• _Dataset items_
____

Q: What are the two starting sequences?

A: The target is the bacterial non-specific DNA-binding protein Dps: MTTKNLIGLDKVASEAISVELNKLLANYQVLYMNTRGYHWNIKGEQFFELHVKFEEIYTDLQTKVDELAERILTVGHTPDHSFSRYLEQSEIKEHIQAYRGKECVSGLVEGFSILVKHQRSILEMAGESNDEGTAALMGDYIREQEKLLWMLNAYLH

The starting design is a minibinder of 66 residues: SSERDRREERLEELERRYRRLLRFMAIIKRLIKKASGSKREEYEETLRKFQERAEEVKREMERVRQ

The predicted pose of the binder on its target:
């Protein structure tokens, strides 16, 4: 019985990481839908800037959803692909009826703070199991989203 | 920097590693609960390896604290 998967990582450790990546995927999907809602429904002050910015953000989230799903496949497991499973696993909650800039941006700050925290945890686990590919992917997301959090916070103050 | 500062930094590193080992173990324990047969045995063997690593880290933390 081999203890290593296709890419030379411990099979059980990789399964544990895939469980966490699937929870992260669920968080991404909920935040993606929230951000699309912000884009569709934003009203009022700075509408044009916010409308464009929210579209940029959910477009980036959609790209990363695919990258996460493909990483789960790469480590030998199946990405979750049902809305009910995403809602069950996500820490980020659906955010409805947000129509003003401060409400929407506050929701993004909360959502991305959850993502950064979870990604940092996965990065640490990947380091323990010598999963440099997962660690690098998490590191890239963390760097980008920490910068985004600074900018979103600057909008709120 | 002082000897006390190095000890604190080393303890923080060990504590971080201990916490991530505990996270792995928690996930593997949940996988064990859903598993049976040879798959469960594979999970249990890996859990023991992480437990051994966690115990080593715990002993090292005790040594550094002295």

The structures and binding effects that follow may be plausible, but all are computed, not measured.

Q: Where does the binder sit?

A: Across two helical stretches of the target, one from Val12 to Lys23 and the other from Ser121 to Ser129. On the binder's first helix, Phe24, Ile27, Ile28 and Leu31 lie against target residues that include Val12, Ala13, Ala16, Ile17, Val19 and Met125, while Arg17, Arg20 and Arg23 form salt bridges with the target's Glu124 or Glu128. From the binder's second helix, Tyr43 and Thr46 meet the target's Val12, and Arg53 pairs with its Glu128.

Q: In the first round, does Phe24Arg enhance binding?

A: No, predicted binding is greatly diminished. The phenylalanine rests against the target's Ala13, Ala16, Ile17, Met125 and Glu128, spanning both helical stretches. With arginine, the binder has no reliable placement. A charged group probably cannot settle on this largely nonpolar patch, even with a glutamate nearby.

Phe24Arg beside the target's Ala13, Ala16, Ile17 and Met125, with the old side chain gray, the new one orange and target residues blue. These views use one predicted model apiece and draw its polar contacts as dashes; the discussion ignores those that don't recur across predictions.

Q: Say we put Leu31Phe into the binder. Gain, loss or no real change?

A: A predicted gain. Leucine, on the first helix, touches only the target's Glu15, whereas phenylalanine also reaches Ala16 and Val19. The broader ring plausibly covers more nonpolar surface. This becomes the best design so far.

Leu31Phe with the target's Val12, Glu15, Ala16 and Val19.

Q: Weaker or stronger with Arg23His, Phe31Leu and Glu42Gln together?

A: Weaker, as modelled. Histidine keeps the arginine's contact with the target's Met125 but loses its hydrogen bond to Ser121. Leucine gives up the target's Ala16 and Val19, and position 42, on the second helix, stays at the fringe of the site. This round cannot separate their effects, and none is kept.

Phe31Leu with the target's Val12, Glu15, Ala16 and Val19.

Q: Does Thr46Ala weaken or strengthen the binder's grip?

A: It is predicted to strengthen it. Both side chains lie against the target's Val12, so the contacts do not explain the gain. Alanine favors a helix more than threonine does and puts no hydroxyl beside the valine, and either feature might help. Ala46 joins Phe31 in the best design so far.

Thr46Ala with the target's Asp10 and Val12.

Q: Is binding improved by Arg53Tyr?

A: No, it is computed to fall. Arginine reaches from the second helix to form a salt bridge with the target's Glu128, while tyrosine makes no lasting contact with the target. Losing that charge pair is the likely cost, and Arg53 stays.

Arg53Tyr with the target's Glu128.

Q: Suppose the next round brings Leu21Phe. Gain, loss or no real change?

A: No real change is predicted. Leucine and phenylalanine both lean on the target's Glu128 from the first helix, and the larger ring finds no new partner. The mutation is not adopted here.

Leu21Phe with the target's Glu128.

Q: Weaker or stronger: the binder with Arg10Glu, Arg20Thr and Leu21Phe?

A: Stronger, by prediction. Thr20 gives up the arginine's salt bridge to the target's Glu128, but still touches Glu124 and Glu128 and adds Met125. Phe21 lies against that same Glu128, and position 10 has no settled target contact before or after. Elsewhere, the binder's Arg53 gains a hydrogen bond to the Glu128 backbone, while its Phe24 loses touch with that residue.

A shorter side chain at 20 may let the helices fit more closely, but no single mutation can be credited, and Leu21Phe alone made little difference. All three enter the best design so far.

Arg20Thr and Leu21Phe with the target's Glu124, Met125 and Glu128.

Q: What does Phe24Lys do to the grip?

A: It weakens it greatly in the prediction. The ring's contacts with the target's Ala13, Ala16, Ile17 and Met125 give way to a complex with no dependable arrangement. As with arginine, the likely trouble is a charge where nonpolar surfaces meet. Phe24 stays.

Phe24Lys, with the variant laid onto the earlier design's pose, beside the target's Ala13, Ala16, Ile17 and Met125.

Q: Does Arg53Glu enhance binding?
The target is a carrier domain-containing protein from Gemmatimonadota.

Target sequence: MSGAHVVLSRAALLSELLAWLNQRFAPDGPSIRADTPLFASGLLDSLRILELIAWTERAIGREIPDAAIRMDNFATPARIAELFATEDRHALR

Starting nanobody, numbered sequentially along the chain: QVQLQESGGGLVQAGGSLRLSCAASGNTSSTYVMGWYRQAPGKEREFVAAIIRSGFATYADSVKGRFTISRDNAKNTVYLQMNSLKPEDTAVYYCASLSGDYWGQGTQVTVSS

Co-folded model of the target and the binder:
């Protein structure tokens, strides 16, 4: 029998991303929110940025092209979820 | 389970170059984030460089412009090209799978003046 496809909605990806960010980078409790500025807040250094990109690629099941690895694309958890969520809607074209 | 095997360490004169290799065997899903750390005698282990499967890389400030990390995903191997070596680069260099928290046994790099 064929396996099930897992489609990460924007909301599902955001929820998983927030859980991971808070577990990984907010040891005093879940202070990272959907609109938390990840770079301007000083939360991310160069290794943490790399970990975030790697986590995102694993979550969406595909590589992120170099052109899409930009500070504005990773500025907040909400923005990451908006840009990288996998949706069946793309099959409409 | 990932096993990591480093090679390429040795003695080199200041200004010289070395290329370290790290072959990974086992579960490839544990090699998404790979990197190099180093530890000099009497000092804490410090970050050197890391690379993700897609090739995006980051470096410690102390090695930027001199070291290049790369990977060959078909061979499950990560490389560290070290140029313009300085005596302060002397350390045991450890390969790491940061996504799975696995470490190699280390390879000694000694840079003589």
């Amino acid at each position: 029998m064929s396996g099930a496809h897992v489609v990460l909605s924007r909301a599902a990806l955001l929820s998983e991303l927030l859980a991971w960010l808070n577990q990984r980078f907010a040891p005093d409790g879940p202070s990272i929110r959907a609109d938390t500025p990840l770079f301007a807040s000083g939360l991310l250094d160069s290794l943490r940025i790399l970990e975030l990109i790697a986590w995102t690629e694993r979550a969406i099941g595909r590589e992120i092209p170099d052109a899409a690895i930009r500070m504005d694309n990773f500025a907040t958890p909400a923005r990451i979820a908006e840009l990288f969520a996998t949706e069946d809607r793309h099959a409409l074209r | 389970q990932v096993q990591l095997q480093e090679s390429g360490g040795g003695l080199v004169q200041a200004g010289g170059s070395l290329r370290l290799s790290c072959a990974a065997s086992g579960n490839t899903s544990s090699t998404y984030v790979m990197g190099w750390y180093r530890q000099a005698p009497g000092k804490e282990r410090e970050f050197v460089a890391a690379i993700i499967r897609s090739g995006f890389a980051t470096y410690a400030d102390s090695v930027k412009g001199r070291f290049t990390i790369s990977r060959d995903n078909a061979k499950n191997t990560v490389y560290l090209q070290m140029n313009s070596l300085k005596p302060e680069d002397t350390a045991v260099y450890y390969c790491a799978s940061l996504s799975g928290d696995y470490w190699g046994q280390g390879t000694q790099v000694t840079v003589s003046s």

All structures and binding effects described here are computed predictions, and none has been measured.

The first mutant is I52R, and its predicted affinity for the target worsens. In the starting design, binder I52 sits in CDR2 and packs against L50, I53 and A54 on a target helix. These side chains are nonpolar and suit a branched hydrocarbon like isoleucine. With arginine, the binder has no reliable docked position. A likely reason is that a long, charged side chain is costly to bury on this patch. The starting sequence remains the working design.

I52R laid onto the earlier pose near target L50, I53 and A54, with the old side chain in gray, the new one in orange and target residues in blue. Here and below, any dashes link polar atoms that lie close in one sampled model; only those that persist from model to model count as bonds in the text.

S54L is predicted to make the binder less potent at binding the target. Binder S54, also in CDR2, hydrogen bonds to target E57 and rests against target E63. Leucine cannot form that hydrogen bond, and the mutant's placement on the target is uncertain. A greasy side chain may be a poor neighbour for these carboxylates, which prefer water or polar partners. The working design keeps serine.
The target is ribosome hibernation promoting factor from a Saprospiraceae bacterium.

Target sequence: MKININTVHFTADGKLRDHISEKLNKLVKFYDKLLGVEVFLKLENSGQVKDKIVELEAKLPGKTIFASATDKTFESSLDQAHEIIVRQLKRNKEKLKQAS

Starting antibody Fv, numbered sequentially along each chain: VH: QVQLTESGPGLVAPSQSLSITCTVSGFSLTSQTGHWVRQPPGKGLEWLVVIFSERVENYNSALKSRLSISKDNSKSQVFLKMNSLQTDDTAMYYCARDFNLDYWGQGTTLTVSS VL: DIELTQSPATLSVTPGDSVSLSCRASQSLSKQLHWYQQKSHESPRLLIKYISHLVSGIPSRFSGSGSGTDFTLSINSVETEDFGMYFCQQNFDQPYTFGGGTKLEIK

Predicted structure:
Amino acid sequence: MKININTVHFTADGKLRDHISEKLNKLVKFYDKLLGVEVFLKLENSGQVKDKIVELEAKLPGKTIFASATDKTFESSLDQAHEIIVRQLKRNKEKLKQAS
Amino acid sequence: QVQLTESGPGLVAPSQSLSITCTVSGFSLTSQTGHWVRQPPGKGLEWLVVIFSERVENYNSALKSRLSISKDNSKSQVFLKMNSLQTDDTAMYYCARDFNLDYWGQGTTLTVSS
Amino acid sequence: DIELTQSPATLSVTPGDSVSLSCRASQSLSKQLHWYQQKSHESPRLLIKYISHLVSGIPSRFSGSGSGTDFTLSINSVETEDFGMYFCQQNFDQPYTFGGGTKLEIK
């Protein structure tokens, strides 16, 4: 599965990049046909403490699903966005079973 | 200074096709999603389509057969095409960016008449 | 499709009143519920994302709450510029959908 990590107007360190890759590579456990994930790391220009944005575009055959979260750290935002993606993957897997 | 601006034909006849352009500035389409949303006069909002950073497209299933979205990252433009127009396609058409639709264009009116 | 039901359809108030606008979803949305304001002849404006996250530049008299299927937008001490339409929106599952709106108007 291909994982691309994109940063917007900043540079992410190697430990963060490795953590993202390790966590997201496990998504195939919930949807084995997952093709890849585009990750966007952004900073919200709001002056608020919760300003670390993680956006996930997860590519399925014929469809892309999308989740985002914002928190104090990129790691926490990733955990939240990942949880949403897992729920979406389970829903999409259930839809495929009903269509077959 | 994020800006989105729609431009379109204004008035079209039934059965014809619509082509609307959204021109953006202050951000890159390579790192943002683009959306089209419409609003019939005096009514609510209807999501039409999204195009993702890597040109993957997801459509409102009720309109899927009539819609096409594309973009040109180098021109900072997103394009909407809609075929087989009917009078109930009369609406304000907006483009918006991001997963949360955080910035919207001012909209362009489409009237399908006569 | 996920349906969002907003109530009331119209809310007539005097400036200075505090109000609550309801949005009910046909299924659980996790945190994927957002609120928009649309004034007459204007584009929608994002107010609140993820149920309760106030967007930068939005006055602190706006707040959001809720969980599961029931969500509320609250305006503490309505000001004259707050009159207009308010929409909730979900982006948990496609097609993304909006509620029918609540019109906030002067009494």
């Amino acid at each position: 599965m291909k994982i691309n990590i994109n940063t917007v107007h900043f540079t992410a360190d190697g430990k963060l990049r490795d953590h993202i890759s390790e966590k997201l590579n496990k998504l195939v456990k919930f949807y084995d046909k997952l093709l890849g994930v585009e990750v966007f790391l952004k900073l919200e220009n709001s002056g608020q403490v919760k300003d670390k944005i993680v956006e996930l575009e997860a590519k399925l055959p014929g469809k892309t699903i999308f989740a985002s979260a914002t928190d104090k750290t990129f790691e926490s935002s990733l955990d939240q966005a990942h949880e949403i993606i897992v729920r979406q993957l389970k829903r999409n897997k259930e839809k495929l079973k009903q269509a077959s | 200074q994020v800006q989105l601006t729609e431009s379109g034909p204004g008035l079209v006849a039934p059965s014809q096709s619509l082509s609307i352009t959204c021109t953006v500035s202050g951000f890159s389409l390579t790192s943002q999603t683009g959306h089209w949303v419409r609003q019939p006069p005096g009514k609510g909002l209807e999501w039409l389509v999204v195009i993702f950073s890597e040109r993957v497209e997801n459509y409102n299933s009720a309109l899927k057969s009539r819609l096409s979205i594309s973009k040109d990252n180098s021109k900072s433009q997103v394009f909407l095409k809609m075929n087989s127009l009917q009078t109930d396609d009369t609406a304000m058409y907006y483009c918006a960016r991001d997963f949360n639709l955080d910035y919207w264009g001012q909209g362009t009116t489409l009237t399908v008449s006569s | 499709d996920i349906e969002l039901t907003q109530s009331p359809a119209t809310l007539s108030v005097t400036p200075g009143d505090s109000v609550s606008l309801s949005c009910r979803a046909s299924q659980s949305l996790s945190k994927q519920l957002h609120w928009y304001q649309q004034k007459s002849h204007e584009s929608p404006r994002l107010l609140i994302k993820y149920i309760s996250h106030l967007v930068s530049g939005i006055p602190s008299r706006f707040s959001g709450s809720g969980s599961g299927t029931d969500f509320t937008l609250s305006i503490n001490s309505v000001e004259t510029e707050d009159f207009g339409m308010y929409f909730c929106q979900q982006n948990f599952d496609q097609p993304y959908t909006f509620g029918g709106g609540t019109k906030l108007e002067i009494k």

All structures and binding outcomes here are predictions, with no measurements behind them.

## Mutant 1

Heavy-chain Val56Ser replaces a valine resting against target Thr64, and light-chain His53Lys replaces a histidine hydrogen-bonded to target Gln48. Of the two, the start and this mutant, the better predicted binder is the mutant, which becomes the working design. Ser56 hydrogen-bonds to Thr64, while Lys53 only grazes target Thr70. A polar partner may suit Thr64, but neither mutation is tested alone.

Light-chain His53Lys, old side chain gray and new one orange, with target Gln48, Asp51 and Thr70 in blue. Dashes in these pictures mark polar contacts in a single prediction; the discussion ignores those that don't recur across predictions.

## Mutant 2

____

• _What the task requires_
The lines to copy run from the start of the records above through the line holding "The predicted pose"; give them exactly, both ends included, and nothing else.

• _Finished exercise_
Q: What are the two starting sequences?

A: The target is the bacterial non-specific DNA-binding protein Dps: MTTKNLIGLDKVASEAISVELNKLLANYQVLYMNTRGYHWNIKGEQFFELHVKFEEIYTDLQTKVDELAERILTVGHTPDHSFSRYLEQSEIKEHIQAYRGKECVSGLVEGFSILVKHQRSILEMAGESNDEGTAALMGDYIREQEKLLWMLNAYLH

The starting design is a minibinder of 66 residues: SSERDRREERLEELERRYRRLLRFMAIIKRLIKKASGSKREEYEETLRKFQERAEEVKREMERVRQ

The predicted pose of the binder on its target:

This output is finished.